(INPUT FOR THIS TASK Opens)

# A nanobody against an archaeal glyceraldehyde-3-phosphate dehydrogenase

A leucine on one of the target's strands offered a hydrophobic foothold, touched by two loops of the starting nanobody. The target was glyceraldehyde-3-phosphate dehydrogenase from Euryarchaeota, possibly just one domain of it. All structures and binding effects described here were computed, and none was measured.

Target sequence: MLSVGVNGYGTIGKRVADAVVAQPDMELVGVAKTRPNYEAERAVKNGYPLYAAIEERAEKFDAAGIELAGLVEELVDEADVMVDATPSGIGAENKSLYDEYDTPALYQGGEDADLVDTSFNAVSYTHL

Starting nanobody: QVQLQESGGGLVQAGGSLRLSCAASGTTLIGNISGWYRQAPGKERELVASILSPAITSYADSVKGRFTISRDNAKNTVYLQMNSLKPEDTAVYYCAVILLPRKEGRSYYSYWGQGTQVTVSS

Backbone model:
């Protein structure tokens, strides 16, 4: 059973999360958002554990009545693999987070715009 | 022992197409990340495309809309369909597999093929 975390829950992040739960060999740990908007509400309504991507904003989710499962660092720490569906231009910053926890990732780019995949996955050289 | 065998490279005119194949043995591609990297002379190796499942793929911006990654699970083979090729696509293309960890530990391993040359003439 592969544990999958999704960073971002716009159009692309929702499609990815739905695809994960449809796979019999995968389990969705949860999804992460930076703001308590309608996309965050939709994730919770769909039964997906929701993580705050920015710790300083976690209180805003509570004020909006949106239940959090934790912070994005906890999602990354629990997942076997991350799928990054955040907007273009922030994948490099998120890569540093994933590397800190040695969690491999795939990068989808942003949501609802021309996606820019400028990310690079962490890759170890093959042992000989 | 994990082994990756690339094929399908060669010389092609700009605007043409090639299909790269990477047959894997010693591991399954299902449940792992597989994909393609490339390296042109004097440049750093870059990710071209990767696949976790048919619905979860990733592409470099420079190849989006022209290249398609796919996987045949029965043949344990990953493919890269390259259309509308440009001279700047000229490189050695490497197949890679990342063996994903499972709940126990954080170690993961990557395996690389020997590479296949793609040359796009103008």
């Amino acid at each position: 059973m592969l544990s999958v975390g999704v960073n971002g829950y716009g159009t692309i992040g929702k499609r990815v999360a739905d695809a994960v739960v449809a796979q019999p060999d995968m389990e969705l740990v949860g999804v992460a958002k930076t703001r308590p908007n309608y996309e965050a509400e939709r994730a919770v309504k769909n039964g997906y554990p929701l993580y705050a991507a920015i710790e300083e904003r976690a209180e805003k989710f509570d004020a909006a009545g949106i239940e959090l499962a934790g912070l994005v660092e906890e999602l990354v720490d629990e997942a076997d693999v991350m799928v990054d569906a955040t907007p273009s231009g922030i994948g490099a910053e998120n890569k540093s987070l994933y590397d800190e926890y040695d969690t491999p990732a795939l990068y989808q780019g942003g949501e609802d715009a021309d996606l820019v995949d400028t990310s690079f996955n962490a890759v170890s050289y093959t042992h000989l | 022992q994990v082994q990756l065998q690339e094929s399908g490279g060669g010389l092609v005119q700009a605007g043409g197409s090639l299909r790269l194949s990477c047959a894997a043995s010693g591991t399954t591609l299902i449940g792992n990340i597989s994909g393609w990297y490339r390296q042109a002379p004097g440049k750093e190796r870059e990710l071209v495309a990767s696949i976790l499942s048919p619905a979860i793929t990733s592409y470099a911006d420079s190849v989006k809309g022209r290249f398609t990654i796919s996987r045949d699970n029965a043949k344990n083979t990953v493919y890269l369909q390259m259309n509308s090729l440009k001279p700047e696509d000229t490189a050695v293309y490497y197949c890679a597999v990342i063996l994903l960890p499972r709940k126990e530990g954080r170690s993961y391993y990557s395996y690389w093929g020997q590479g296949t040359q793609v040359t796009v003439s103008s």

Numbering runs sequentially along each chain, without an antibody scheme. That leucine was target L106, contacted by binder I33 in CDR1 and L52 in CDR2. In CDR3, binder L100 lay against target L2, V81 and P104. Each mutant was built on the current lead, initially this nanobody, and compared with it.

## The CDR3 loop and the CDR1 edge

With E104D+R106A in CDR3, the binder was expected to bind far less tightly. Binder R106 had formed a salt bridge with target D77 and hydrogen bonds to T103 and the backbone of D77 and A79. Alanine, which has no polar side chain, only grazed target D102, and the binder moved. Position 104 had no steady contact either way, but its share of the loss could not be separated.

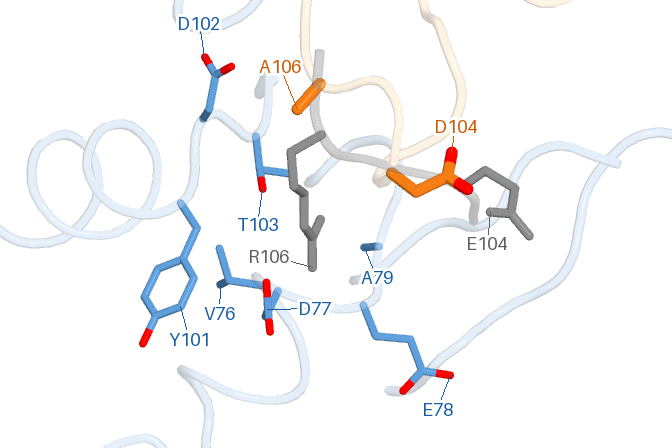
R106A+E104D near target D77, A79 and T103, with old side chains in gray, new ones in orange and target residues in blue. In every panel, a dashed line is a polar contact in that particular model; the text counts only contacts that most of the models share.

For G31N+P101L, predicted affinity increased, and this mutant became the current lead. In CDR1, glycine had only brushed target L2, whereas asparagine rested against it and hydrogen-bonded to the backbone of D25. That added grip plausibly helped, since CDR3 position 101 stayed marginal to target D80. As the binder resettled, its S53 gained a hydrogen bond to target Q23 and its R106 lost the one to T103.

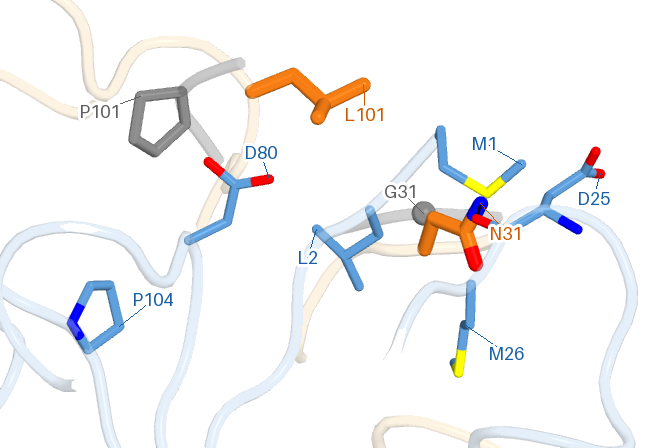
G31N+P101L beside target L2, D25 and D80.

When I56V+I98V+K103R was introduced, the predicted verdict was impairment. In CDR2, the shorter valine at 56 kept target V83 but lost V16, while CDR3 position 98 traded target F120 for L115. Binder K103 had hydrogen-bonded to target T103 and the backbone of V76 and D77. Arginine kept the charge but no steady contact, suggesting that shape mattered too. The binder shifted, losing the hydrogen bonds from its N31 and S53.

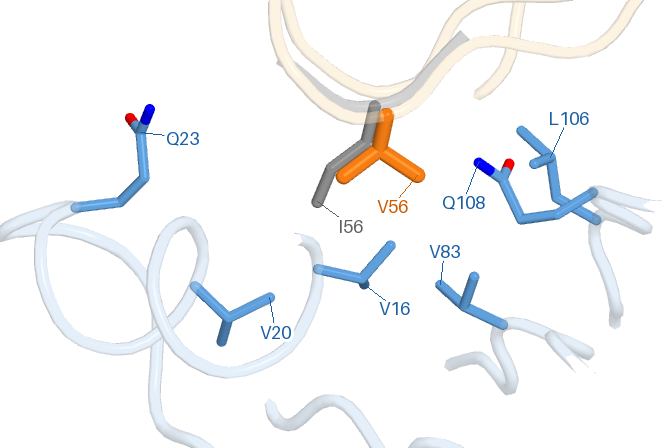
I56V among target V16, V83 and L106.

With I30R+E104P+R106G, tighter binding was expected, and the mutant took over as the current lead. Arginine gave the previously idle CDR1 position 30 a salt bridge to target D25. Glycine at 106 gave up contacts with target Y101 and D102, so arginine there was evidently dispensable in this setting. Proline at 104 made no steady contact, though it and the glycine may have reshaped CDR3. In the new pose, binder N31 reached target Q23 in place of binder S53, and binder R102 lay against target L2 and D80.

(INPUT FOR THIS TASK Closes)

WORK TO COMPLETE: Answer with one number: how many lines in the listing hold "leucine".

RESULT OF THE EXERCISE: 2